Appendix 1: Adding sex into the mix
Examining the literature (and by “examining the literature” I mean “googling the sample names”), of the 94 samples in the dataset, 30 are probably male, 24 are probably female, and 40 have not been sexed, or I couldn’t find out the sex (my analysis was pretty haphazard, so don’t take this as gospel). Both sexes have the same age distribution (see here), so it is unlikely that sex would confound the break-point. However, just to be on the safe side, here is the analysis using just males:

And just females:

Both show a similar break-point. The break-point model explains the data significantly better than the linear fit for males (F(1,26) = 20.4, p < 10^-3) but not for females (F(1,20) = 2.9, p = 0.105). Maybe some hint that the change in brain growth was greater for men than for women, perhaps? [Insert fruitless and subconciously sexist speculation here]. We don't have much data, and you'd want to get an expert to classify the sexes before you drew any conclusions.
Appendix 2: Lee and Wolpoff’s Slightly Weird Model
In the original paper, Lee and Wolpoff argue that there is in fact no discontinuity anywhere, essentially because if you plot the log of brain size against the log of time, you get a straight line all the way back (Figure 3 in the paper). A log-log relationship corresponds to fitting an exponent model of Y = Axb (where y is brain size and x is number of years before present), which looks like this:

And indeed, under this model, you cannot find any break points that will significantly improve the fit. The model is pretty weird though; in our case, the model basically corresponds to brain size being inversely proportional to the fifth root of time (b = -0.2).

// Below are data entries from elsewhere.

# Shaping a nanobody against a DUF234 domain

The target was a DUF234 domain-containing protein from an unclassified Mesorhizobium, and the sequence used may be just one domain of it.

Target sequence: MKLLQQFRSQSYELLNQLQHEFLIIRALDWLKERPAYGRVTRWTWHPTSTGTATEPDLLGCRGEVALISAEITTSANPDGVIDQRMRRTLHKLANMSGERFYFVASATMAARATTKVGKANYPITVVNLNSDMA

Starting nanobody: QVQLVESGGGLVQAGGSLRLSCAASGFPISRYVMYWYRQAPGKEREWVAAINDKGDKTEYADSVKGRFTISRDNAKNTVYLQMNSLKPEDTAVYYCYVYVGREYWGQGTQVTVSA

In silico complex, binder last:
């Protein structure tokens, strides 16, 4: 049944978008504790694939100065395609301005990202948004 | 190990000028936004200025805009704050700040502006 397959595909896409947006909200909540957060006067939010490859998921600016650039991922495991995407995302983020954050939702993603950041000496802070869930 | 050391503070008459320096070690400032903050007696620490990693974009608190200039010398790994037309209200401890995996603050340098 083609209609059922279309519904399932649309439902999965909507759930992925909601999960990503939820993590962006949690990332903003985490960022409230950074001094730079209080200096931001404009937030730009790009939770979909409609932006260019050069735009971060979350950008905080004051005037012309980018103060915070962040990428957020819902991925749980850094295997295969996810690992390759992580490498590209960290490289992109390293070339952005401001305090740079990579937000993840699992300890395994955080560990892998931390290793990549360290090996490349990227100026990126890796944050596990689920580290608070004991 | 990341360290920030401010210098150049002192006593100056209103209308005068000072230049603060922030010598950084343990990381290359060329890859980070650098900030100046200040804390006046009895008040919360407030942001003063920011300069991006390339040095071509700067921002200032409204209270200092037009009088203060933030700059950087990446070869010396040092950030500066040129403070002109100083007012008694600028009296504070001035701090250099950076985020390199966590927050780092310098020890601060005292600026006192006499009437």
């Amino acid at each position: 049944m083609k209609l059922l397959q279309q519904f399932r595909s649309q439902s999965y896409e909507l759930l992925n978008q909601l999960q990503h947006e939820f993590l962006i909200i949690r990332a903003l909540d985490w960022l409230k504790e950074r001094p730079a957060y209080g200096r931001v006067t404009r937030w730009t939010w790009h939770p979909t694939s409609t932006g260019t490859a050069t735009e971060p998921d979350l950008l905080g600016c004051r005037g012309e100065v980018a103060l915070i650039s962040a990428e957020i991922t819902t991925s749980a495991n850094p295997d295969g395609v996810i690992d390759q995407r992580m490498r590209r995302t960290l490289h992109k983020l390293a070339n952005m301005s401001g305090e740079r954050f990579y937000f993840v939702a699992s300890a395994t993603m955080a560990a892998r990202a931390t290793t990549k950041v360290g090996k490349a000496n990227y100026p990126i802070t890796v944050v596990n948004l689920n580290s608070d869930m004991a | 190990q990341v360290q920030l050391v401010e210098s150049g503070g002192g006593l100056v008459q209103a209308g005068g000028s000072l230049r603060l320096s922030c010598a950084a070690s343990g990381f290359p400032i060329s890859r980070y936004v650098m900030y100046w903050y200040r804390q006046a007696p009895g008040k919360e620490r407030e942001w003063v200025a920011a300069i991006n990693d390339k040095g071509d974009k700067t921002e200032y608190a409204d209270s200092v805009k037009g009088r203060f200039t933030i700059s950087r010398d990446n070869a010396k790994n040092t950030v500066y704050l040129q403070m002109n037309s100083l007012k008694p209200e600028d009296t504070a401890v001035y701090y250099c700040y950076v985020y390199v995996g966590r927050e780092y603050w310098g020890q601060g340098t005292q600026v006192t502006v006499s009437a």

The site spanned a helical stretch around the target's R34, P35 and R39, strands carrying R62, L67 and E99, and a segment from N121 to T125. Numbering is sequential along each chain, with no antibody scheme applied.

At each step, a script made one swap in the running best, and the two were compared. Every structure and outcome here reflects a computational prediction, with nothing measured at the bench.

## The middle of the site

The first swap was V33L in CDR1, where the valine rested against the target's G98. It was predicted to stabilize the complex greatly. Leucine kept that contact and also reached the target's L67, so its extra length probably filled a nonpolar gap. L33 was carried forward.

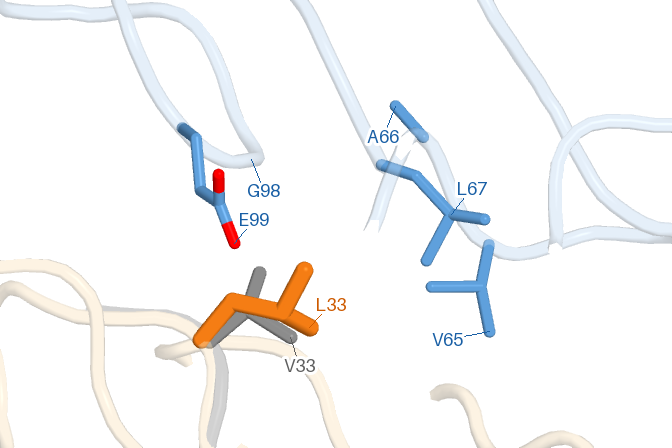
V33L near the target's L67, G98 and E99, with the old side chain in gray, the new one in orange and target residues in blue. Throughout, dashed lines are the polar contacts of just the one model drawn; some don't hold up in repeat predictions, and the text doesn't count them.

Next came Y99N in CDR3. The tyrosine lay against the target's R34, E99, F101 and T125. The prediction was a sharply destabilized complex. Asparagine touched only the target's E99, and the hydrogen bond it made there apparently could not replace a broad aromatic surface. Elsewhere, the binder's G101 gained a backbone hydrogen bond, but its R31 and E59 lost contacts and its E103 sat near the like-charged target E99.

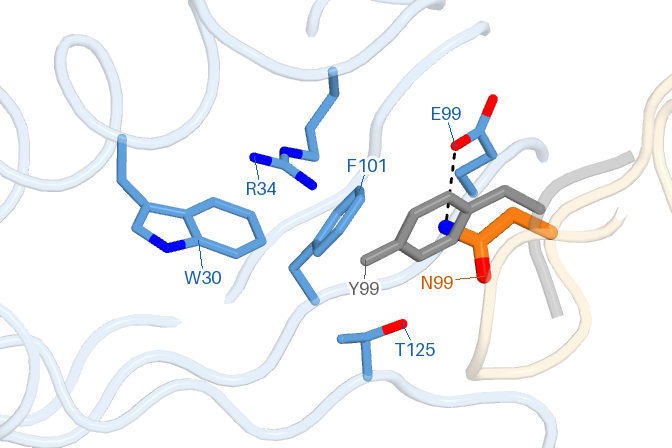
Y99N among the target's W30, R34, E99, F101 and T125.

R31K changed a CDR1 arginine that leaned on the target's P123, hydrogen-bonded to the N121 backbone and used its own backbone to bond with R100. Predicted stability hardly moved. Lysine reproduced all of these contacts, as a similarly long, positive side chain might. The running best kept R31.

Linear growth makes sense, and exponential growth corresponds to a growth in brain size is proportional to the current brain size, but what does inverse-quintic root growth correspond to? Maybe there is something fundamental going on here, but I expect the goodness of the fit in the graph above is just down to the flexibility of the exponent model, and I’d consider any conclusions drawn from a log-log transformation of the data to be somewhat dodgy (or at least, very underpowered, as the flexibility of the model will tend to obscure true discontinuities).

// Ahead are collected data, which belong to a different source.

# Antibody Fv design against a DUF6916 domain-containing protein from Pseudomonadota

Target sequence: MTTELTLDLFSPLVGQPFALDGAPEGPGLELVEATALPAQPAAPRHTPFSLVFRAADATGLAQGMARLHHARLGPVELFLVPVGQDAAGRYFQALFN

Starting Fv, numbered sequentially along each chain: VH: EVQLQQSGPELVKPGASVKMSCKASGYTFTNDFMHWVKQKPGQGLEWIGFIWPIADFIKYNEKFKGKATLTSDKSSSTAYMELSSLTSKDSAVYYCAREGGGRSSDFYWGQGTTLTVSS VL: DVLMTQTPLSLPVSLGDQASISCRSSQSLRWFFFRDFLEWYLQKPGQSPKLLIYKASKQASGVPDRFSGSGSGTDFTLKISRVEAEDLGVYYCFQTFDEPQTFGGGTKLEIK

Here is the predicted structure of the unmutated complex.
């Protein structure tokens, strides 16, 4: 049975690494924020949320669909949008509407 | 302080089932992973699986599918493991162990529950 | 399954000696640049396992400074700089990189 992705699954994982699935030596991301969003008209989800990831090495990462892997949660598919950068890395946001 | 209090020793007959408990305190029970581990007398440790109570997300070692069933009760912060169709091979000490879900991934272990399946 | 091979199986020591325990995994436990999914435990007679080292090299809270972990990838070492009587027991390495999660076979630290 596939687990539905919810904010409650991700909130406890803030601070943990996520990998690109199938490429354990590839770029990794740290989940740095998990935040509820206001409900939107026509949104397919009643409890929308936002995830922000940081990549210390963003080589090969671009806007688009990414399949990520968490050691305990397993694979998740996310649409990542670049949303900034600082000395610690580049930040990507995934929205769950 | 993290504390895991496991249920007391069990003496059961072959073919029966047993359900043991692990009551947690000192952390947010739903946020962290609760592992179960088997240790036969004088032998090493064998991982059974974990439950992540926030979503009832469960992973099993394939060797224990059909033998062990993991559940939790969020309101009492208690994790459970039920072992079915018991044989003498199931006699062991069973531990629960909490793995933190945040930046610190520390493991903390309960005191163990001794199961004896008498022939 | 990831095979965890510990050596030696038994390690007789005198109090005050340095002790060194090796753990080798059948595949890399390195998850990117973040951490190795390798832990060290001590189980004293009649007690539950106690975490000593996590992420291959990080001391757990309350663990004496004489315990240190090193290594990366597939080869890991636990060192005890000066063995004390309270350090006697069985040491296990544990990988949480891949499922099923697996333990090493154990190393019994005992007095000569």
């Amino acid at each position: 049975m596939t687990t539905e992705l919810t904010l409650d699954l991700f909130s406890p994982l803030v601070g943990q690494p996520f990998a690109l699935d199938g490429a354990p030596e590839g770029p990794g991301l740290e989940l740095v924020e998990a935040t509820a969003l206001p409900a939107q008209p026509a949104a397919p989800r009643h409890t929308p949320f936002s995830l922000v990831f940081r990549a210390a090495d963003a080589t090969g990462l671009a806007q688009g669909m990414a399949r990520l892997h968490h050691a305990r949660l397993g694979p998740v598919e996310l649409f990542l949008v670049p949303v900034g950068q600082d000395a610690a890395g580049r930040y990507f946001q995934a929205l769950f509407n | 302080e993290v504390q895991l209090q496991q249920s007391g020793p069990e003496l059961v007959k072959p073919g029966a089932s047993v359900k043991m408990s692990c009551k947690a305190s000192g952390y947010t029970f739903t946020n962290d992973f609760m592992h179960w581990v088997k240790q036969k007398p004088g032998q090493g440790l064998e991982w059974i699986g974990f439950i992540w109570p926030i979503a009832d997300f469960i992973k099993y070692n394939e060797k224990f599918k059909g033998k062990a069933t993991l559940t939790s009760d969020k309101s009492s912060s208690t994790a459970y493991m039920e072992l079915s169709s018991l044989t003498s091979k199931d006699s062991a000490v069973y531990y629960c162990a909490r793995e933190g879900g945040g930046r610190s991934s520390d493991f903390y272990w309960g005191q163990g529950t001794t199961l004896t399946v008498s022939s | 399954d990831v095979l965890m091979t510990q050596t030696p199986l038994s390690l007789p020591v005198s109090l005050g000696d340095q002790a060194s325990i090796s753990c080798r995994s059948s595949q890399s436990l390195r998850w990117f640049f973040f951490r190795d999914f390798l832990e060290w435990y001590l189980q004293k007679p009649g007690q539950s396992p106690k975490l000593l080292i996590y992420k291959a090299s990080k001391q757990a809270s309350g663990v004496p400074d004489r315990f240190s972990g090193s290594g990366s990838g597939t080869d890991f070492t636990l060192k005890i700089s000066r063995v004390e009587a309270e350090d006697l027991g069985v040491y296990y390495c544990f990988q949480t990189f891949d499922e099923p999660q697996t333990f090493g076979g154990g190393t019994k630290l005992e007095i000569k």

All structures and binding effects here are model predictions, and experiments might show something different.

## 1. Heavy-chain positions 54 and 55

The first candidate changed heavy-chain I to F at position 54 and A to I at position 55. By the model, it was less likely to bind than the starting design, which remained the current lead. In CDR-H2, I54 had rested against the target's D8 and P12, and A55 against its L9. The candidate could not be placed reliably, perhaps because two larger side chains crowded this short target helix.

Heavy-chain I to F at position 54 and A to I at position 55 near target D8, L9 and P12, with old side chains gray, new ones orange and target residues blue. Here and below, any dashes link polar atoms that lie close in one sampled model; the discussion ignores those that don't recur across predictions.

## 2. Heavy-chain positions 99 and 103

The authors strange choice of model appears to stem from a slight misunderstanding:
A logarithmic transformation may help avoid the problem of interdependence within the data set because it can be derived from the assumption that the rate of change of cranial capacity at any particular time is proportional to the cranial capacity of the sample at that time
But of course this is an exponential model, which corresponds to a log-linear transformation (the analysis I did above, which still showed a breakpoint); they performed a log-log, which corresponds to a exponent model.
The data I used, including sex classification, is all here. I’d normally put the code I’d used here as well, but in this case it is in a pretty nasty state. If anyone wants it, I can clean it up.